> RECORDS FOR THIS EXERCISE:
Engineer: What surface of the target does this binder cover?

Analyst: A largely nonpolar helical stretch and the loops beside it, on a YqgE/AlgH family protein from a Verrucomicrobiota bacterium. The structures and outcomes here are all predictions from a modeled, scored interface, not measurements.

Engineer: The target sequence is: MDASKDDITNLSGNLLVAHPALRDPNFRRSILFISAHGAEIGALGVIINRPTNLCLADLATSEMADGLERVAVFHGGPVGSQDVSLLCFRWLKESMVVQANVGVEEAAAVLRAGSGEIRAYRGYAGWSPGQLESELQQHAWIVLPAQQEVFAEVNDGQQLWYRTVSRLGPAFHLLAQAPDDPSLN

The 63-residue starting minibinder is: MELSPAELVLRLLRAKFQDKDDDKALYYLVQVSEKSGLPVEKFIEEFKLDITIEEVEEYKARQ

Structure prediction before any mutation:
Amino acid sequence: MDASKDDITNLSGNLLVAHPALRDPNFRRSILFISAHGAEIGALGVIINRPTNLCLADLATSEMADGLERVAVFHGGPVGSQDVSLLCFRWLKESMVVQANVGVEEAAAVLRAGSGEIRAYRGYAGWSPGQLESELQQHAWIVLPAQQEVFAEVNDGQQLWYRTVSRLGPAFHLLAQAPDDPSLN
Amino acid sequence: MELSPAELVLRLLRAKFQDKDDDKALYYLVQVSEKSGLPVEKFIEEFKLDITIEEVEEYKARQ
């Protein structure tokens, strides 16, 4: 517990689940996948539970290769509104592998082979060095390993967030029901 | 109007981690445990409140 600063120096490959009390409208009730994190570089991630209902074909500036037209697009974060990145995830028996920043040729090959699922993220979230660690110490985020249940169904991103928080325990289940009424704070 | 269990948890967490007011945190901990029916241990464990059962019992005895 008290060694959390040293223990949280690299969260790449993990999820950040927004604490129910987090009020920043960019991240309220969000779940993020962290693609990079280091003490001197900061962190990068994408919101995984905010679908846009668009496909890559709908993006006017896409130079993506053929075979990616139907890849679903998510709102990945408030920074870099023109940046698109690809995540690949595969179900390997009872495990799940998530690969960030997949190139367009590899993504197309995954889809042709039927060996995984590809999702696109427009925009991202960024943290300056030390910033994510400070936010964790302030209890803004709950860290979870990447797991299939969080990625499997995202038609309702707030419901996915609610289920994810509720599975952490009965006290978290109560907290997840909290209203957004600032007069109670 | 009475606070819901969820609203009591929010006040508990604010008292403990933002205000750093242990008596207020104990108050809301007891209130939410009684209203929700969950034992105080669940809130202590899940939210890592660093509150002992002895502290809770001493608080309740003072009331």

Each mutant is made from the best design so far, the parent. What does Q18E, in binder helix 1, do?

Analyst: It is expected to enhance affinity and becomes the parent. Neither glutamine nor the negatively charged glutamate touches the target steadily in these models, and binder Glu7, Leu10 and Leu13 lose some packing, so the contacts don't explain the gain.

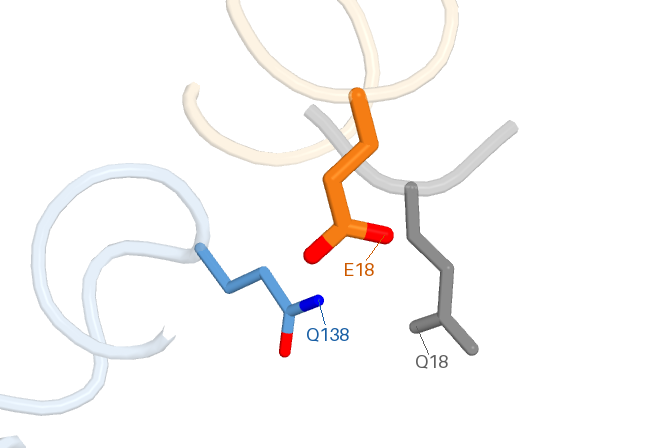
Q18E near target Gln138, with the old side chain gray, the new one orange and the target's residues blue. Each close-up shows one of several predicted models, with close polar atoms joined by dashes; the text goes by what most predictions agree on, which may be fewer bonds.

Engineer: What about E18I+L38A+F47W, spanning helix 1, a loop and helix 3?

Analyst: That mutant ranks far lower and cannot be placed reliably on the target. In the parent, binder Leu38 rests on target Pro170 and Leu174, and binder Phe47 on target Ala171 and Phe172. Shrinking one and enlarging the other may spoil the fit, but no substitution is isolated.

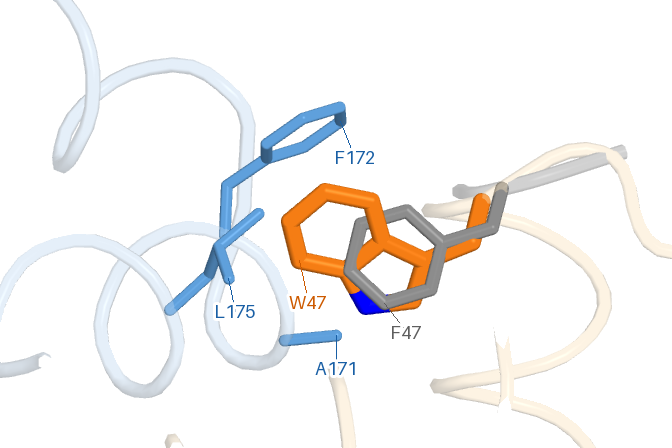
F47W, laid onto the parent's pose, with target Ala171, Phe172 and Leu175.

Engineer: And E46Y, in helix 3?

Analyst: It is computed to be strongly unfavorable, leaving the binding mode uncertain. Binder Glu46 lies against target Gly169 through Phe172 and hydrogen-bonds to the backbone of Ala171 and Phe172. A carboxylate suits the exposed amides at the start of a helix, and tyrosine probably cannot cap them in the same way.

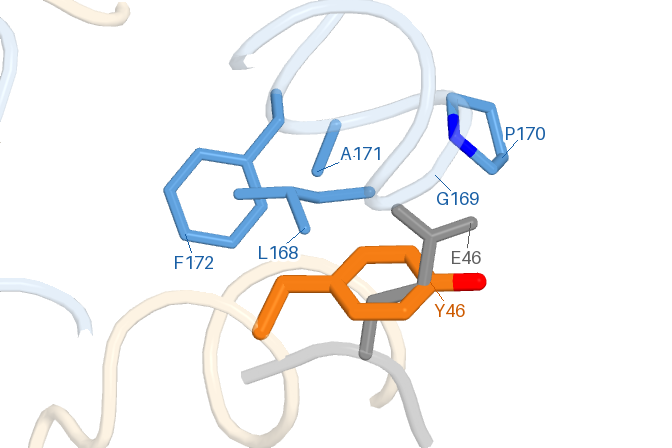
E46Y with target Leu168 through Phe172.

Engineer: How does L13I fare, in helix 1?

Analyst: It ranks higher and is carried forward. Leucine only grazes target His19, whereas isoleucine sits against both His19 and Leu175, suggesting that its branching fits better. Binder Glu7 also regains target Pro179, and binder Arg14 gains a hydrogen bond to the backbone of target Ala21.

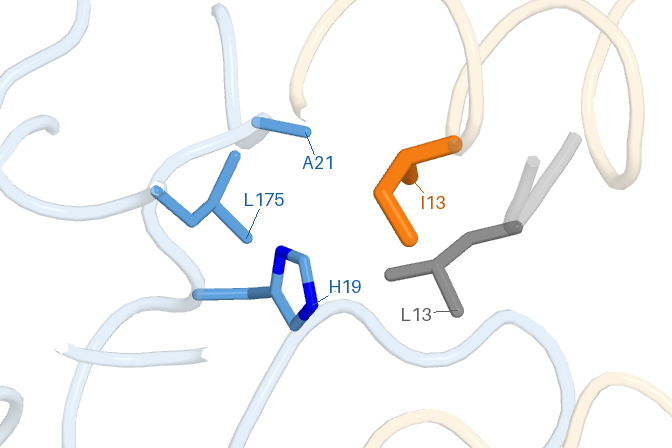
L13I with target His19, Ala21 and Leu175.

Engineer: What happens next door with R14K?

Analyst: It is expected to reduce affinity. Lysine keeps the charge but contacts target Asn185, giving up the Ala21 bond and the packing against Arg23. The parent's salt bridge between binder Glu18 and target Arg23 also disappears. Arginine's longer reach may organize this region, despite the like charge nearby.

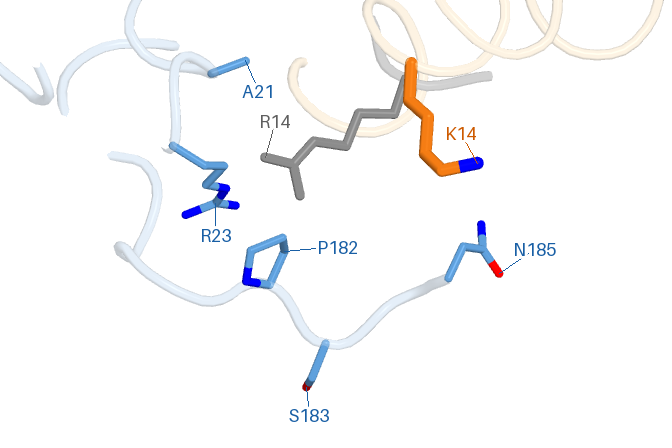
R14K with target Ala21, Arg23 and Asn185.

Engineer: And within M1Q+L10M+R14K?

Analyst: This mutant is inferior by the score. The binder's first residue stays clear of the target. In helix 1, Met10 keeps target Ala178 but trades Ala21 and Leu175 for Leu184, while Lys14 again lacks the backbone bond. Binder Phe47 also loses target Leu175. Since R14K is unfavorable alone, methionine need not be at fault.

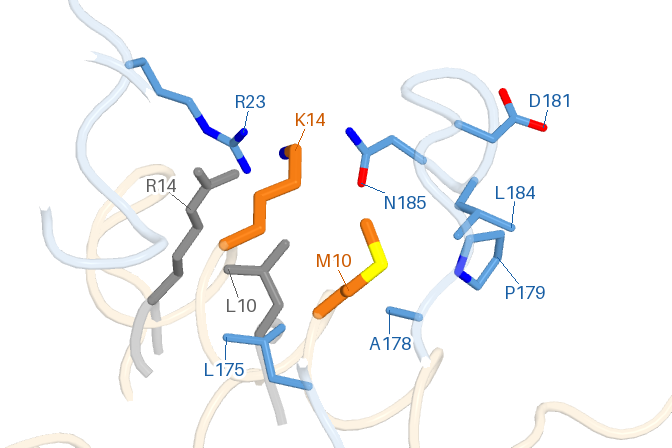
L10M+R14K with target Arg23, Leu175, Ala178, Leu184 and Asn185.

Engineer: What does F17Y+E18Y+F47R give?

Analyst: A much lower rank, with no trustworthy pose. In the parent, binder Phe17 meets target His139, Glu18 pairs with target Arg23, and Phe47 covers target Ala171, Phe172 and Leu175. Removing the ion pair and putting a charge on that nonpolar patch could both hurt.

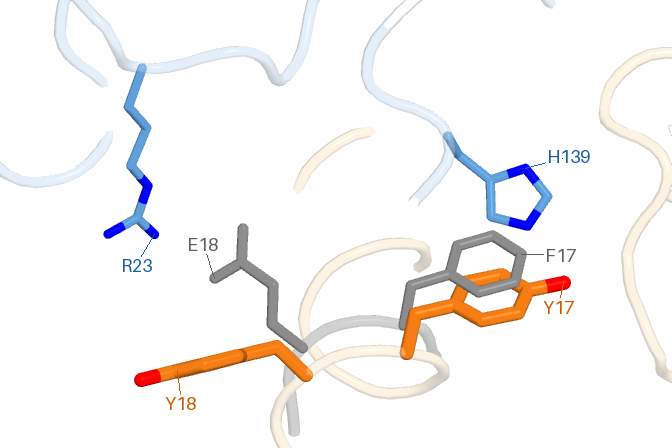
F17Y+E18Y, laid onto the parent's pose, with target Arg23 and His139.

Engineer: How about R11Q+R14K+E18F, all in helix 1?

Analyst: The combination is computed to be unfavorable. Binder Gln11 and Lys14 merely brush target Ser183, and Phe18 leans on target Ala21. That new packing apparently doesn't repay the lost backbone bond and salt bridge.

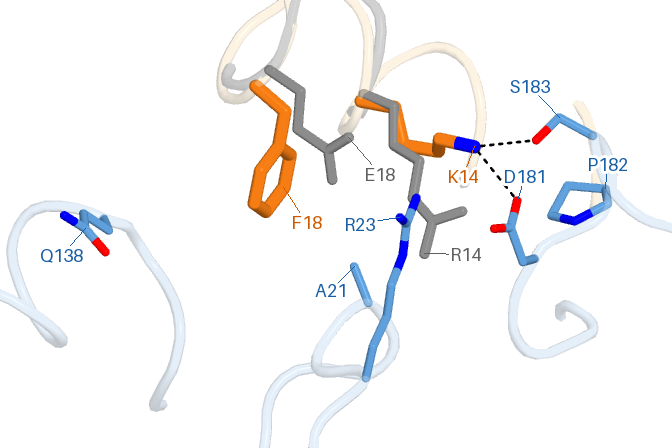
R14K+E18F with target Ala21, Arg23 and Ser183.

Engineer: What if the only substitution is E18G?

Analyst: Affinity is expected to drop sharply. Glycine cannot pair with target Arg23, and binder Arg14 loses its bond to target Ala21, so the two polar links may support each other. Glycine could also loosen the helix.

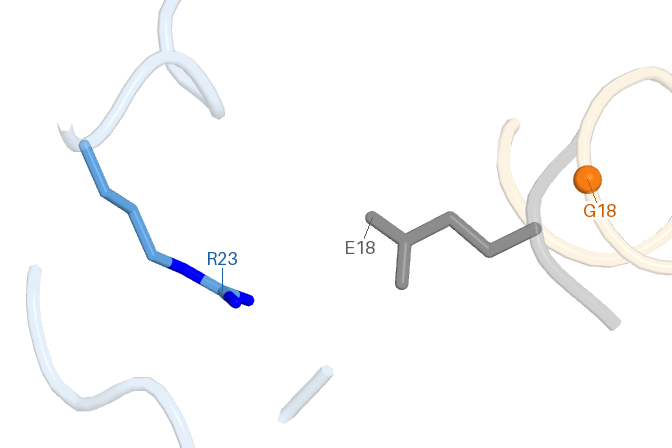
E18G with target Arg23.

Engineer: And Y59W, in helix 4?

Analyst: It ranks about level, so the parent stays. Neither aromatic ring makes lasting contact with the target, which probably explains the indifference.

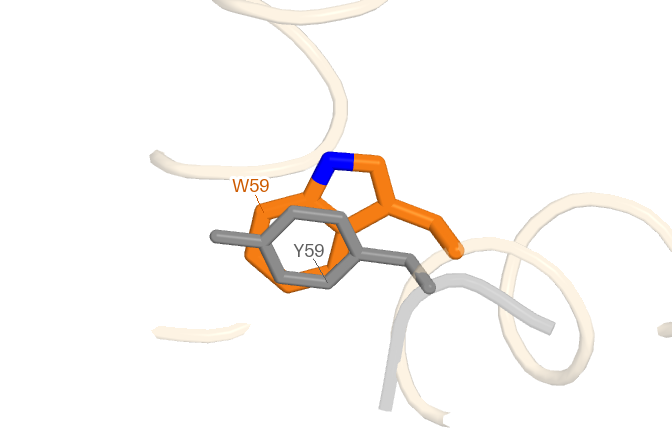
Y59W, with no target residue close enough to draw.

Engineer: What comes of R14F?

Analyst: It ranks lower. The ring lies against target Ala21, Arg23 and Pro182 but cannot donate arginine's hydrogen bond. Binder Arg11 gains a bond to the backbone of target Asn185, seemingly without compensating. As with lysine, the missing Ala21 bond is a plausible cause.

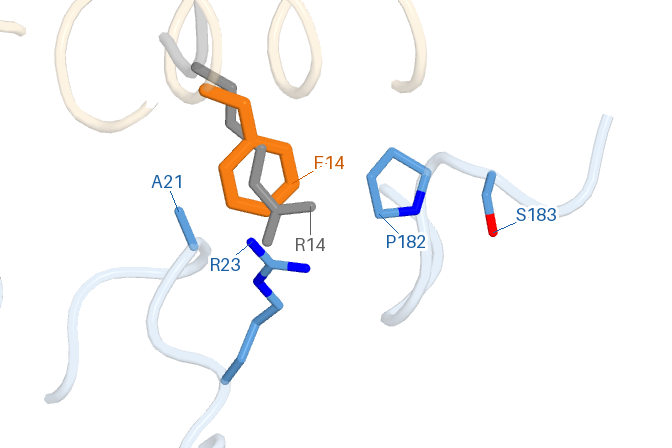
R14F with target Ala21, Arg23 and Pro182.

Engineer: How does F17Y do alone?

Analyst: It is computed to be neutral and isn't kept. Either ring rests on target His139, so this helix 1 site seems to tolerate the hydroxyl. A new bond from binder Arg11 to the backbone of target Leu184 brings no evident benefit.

> PROBLEM: The expected output is every entry above, character for character, with no pictures.

> TASK OUTPUT:
Engineer: What surface of the target does this binder cover?

Analyst: A largely nonpolar helical stretch and the loops beside it, on a YqgE/AlgH family protein from a Verrucomicrobiota bacterium. The structures and outcomes here are all predictions from a modeled, scored interface, not measurements.

Engineer: The target sequence is: MDASKDDITNLSGNLLVAHPALRDPNFRRSILFISAHGAEIGALGVIINRPTNLCLADLATSEMADGLERVAVFHGGPVGSQDVSLLCFRWLKESMVVQANVGVEEAAAVLRAGSGEIRAYRGYAGWSPGQLESELQQHAWIVLPAQQEVFAEVNDGQQLWYRTVSRLGPAFHLLAQAPDDPSLN

The 63-residue starting minibinder is: MELSPAELVLRLLRAKFQDKDDDKALYYLVQVSEKSGLPVEKFIEEFKLDITIEEVEEYKARQ

Structure prediction before any mutation:
Amino acid sequence: MDASKDDITNLSGNLLVAHPALRDPNFRRSILFISAHGAEIGALGVIINRPTNLCLADLATSEMADGLERVAVFHGGPVGSQDVSLLCFRWLKESMVVQANVGVEEAAAVLRAGSGEIRAYRGYAGWSPGQLESELQQHAWIVLPAQQEVFAEVNDGQQLWYRTVSRLGPAFHLLAQAPDDPSLN
Amino acid sequence: MELSPAELVLRLLRAKFQDKDDDKALYYLVQVSEKSGLPVEKFIEEFKLDITIEEVEEYKARQ
């Protein structure tokens, strides 16, 4: 517990689940996948539970290769509104592998082979060095390993967030029901 | 109007981690445990409140 600063120096490959009390409208009730994190570089991630209902074909500036037209697009974060990145995830028996920043040729090959699922993220979230660690110490985020249940169904991103928080325990289940009424704070 | 269990948890967490007011945190901990029916241990464990059962019992005895 008290060694959390040293223990949280690299969260790449993990999820950040927004604490129910987090009020920043960019991240309220969000779940993020962290693609990079280091003490001197900061962190990068994408919101995984905010679908846009668009496909890559709908993006006017896409130079993506053929075979990616139907890849679903998510709102990945408030920074870099023109940046698109690809995540690949595969179900390997009872495990799940998530690969960030997949190139367009590899993504197309995954889809042709039927060996995984590809999702696109427009925009991202960024943290300056030390910033994510400070936010964790302030209890803004709950860290979870990447797991299939969080990625499997995202038609309702707030419901996915609610289920994810509720599975952490009965006290978290109560907290997840909290209203957004600032007069109670 | 009475606070819901969820609203009591929010006040508990604010008292403990933002205000750093242990008596207020104990108050809301007891209130939410009684209203929700969950034992105080669940809130202590899940939210890592660093509150002992002895502290809770001493608080309740003072009331």

Each mutant is made from the best design so far, the parent. What does Q18E, in binder helix 1, do?

Analyst: It is expected to enhance affinity and becomes the parent. Neither glutamine nor the negatively charged glutamate touches the target steadily in these models, and binder Glu7, Leu10 and Leu13 lose some packing, so the contacts don't explain the gain.

Q18E near target Gln138, with the old side chain gray, the new one orange and the target's residues blue. Each close-up shows one of several predicted models, with close polar atoms joined by dashes; the text goes by what most predictions agree on, which may be fewer bonds.

Engineer: What about E18I+L38A+F47W, spanning helix 1, a loop and helix 3?

Analyst: That mutant ranks far lower and cannot be placed reliably on the target. In the parent, binder Leu38 rests on target Pro170 and Leu174, and binder Phe47 on target Ala171 and Phe172. Shrinking one and enlarging the other may spoil the fit, but no substitution is isolated.

F47W, laid onto the parent's pose, with target Ala171, Phe172 and Leu175.

Engineer: And E46Y, in helix 3?

Analyst: It is computed to be strongly unfavorable, leaving the binding mode uncertain. Binder Glu46 lies against target Gly169 through Phe172 and hydrogen-bonds to the backbone of Ala171 and Phe172. A carboxylate suits the exposed amides at the start of a helix, and tyrosine probably cannot cap them in the same way.

E46Y with target Leu168 through Phe172.

Engineer: How does L13I fare, in helix 1?

Analyst: It ranks higher and is carried forward. Leucine only grazes target His19, whereas isoleucine sits against both His19 and Leu175, suggesting that its branching fits better. Binder Glu7 also regains target Pro179, and binder Arg14 gains a hydrogen bond to the backbone of target Ala21.

L13I with target His19, Ala21 and Leu175.

Engineer: What happens next door with R14K?

Analyst: It is expected to reduce affinity. Lysine keeps the charge but contacts target Asn185, giving up the Ala21 bond and the packing against Arg23. The parent's salt bridge between binder Glu18 and target Arg23 also disappears. Arginine's longer reach may organize this region, despite the like charge nearby.

R14K with target Ala21, Arg23 and Asn185.

Engineer: And within M1Q+L10M+R14K?

Analyst: This mutant is inferior by the score. The binder's first residue stays clear of the target. In helix 1, Met10 keeps target Ala178 but trades Ala21 and Leu175 for Leu184, while Lys14 again lacks the backbone bond. Binder Phe47 also loses target Leu175. Since R14K is unfavorable alone, methionine need not be at fault.

L10M+R14K with target Arg23, Leu175, Ala178, Leu184 and Asn185.

Engineer: What does F17Y+E18Y+F47R give?

Analyst: A much lower rank, with no trustworthy pose. In the parent, binder Phe17 meets target His139, Glu18 pairs with target Arg23, and Phe47 covers target Ala171, Phe172 and Leu175. Removing the ion pair and putting a charge on that nonpolar patch could both hurt.

F17Y+E18Y, laid onto the parent's pose, with target Arg23 and His139.

Engineer: How about R11Q+R14K+E18F, all in helix 1?

Analyst: The combination is computed to be unfavorable. Binder Gln11 and Lys14 merely brush target Ser183, and Phe18 leans on target Ala21. That new packing apparently doesn't repay the lost backbone bond and salt bridge.

R14K+E18F with target Ala21, Arg23 and Ser183.

Engineer: What if the only substitution is E18G?

Analyst: Affinity is expected to drop sharply. Glycine cannot pair with target Arg23, and binder Arg14 loses its bond to target Ala21, so the two polar links may support each other. Glycine could also loosen the helix.

E18G with target Arg23.

Engineer: And Y59W, in helix 4?

Analyst: It ranks about level, so the parent stays. Neither aromatic ring makes lasting contact with the target, which probably explains the indifference.

Y59W, with no target residue close enough to draw.

Engineer: What comes of R14F?

Analyst: It ranks lower. The ring lies against target Ala21, Arg23 and Pro182 but cannot donate arginine's hydrogen bond. Binder Arg11 gains a bond to the backbone of target Asn185, seemingly without compensating. As with lysine, the missing Ala21 bond is a plausible cause.

R14F with target Ala21, Arg23 and Pro182.

Engineer: How does F17Y do alone?

Analyst: It is computed to be neutral and isn't kept. Either ring rests on target His139, so this helix 1 site seems to tolerate the hydroxyl. A new bond from binder Arg11 to the backbone of target Leu184 brings no evident benefit.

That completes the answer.